Copy each line of the entries that contains the word "affinity".

Segment Open

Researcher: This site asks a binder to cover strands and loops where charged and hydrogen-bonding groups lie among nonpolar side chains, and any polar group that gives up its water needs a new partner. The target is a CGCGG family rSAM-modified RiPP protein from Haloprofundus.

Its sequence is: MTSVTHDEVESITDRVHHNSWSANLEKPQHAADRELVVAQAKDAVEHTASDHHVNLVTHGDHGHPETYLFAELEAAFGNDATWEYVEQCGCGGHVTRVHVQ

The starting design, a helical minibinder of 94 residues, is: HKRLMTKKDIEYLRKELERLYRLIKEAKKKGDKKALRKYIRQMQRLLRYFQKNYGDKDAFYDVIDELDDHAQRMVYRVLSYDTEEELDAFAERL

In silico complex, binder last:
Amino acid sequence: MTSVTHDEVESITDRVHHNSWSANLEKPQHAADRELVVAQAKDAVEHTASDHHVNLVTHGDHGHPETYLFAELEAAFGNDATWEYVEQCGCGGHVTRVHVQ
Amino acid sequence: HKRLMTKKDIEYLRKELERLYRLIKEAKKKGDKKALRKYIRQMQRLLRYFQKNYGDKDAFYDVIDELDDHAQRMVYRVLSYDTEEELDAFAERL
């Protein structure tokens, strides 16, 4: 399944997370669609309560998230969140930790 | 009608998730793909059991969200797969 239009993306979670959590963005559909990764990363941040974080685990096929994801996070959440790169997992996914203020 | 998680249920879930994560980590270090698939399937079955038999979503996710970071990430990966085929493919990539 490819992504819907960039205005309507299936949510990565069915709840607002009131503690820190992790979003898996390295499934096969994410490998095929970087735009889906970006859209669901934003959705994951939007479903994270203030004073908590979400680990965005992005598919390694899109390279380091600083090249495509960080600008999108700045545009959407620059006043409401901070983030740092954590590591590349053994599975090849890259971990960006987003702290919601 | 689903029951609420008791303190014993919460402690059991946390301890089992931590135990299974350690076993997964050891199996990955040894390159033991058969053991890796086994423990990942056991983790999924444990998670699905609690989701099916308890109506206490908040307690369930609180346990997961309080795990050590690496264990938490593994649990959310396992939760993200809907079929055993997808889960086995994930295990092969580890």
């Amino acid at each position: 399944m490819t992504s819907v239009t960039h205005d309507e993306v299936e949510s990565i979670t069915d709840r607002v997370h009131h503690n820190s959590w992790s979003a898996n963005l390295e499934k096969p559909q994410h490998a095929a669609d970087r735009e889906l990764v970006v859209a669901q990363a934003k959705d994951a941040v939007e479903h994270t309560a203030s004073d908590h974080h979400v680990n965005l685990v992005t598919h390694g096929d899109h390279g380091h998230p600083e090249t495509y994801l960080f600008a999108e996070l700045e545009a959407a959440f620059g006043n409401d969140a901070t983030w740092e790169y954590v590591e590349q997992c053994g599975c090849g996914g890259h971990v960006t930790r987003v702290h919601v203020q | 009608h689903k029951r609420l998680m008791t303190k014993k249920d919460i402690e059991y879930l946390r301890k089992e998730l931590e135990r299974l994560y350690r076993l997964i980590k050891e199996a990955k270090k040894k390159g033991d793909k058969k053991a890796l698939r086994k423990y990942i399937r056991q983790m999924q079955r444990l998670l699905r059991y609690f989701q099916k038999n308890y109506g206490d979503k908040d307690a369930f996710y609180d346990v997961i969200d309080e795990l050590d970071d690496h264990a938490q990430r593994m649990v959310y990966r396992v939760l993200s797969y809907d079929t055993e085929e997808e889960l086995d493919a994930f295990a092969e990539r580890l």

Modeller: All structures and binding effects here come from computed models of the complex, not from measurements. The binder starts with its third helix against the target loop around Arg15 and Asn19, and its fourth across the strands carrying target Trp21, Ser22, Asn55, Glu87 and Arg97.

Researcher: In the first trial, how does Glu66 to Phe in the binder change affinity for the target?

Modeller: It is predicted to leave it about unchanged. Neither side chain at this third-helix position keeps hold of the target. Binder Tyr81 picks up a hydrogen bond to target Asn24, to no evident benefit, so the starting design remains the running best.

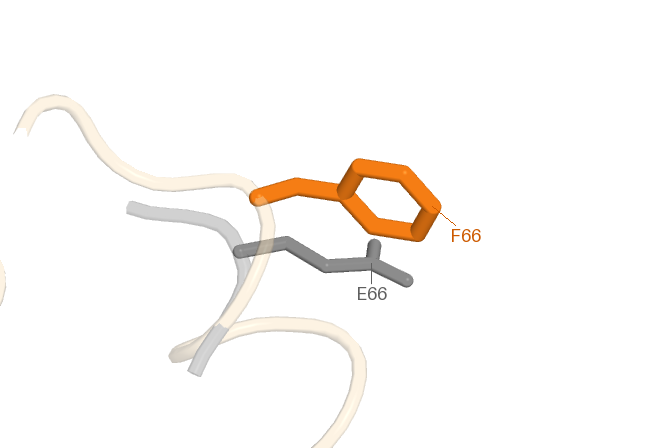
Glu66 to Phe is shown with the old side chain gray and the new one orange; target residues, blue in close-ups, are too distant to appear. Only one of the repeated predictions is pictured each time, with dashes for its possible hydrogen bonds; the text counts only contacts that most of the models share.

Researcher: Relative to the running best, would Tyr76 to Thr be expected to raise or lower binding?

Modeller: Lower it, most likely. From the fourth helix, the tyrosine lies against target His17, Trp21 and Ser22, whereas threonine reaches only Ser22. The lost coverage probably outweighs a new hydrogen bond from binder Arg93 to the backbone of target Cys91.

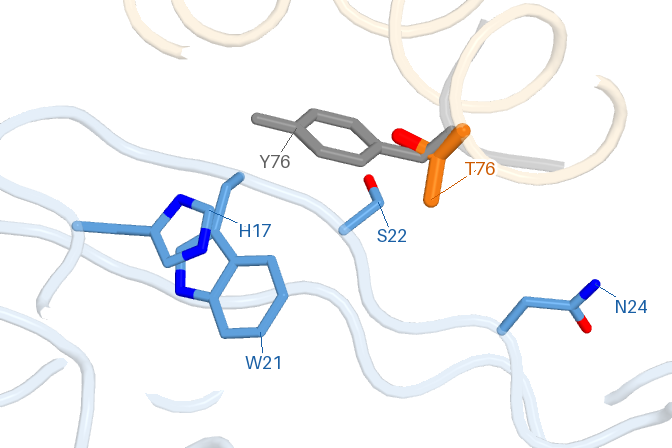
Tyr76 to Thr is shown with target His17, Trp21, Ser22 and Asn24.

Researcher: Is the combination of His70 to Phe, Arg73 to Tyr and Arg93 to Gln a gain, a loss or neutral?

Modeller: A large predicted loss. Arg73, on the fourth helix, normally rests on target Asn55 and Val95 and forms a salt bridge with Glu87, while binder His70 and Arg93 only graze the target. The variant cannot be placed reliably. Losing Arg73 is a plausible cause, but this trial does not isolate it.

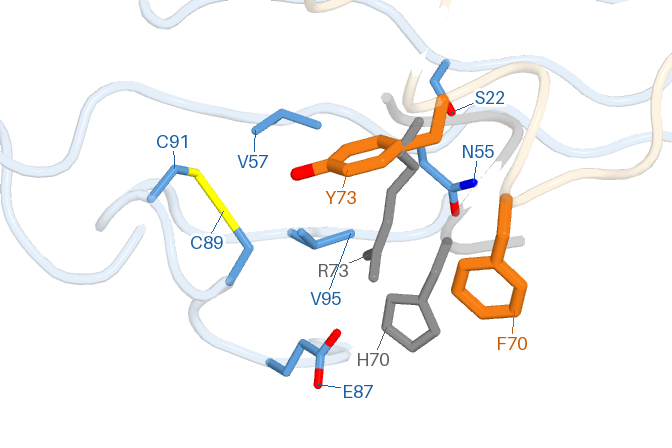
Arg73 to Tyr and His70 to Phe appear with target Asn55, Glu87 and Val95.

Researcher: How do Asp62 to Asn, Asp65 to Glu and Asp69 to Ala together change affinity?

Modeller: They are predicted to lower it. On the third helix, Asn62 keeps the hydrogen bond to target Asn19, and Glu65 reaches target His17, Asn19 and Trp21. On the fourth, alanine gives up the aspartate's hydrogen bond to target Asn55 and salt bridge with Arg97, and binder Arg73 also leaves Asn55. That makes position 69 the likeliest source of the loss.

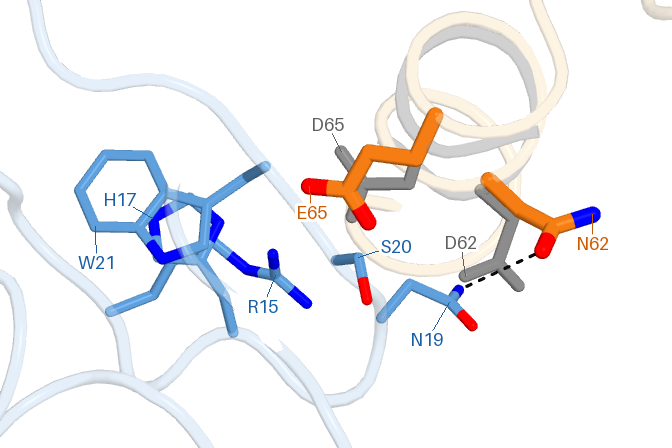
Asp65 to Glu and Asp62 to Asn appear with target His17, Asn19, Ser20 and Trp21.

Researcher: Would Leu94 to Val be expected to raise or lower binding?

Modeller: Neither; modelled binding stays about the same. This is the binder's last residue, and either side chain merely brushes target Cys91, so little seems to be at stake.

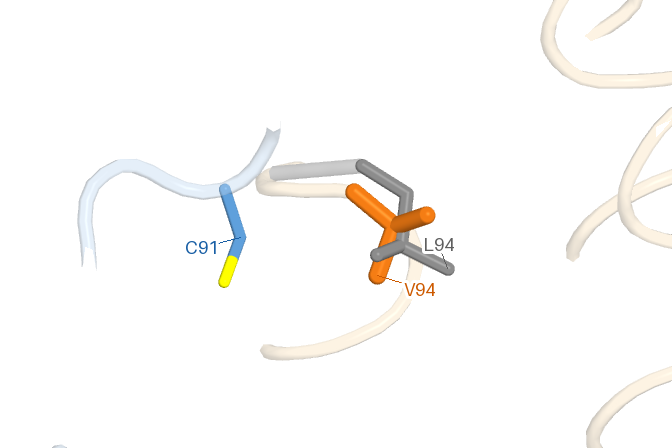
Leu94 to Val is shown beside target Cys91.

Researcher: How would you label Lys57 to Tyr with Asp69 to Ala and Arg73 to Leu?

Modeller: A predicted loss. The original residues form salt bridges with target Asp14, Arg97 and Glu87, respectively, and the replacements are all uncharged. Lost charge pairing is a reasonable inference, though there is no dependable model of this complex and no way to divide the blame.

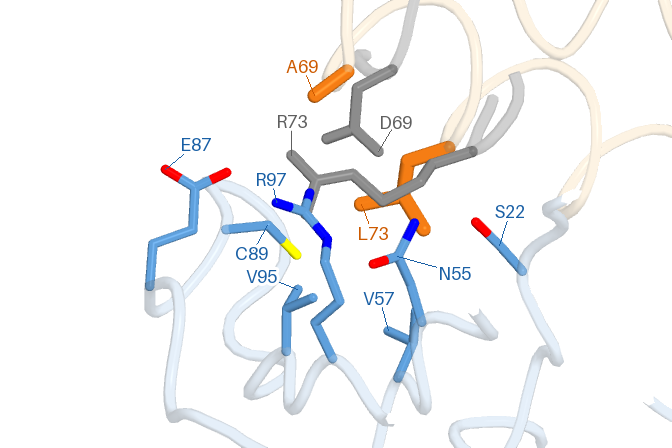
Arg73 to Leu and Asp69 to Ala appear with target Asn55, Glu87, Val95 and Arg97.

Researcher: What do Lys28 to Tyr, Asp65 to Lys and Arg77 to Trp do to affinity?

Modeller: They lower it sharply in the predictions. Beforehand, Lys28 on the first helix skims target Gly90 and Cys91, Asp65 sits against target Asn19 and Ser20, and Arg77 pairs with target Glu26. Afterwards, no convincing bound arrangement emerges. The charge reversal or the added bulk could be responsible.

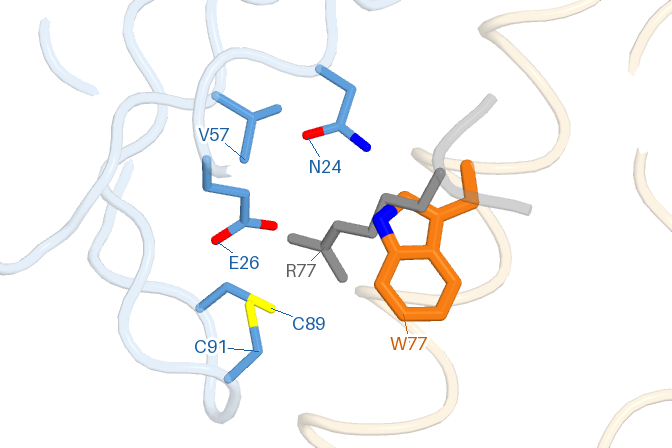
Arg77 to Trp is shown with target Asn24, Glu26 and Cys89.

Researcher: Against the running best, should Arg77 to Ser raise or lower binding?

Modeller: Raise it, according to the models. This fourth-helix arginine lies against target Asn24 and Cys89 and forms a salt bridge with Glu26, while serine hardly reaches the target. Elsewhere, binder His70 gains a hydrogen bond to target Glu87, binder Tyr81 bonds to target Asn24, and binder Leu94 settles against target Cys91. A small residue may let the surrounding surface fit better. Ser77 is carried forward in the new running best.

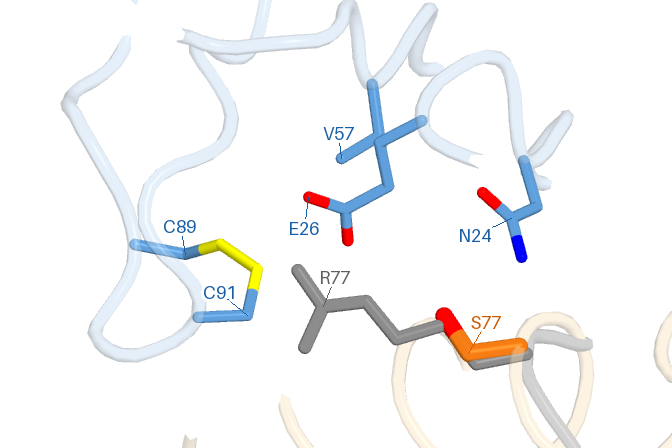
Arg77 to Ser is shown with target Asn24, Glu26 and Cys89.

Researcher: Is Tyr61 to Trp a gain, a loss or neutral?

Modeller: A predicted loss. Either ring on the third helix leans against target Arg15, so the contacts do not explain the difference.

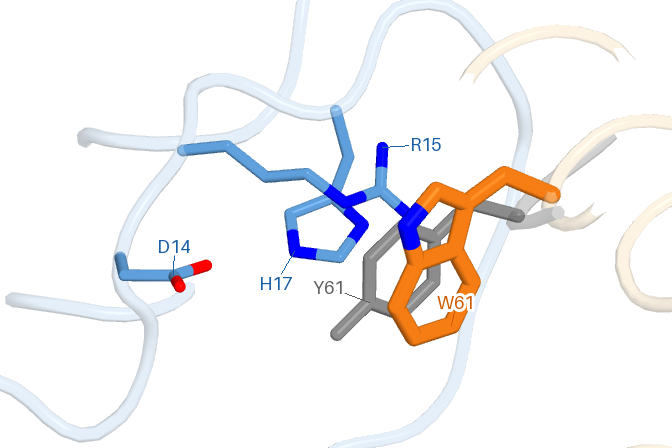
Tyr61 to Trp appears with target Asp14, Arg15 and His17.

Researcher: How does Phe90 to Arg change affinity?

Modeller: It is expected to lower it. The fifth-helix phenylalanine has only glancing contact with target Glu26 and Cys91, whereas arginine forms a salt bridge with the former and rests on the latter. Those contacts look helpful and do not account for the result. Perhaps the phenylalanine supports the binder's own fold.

Segment Closed

* SOLUTION TO THE EXERCISE
Researcher: In the first trial, how does Glu66 to Phe in the binder change affinity for the target?
Researcher: How do Asp62 to Asn, Asp65 to Glu and Asp69 to Ala together change affinity?
Researcher: What do Lys28 to Tyr, Asp65 to Lys and Arg77 to Trp do to affinity?
Researcher: How does Phe90 to Arg change affinity?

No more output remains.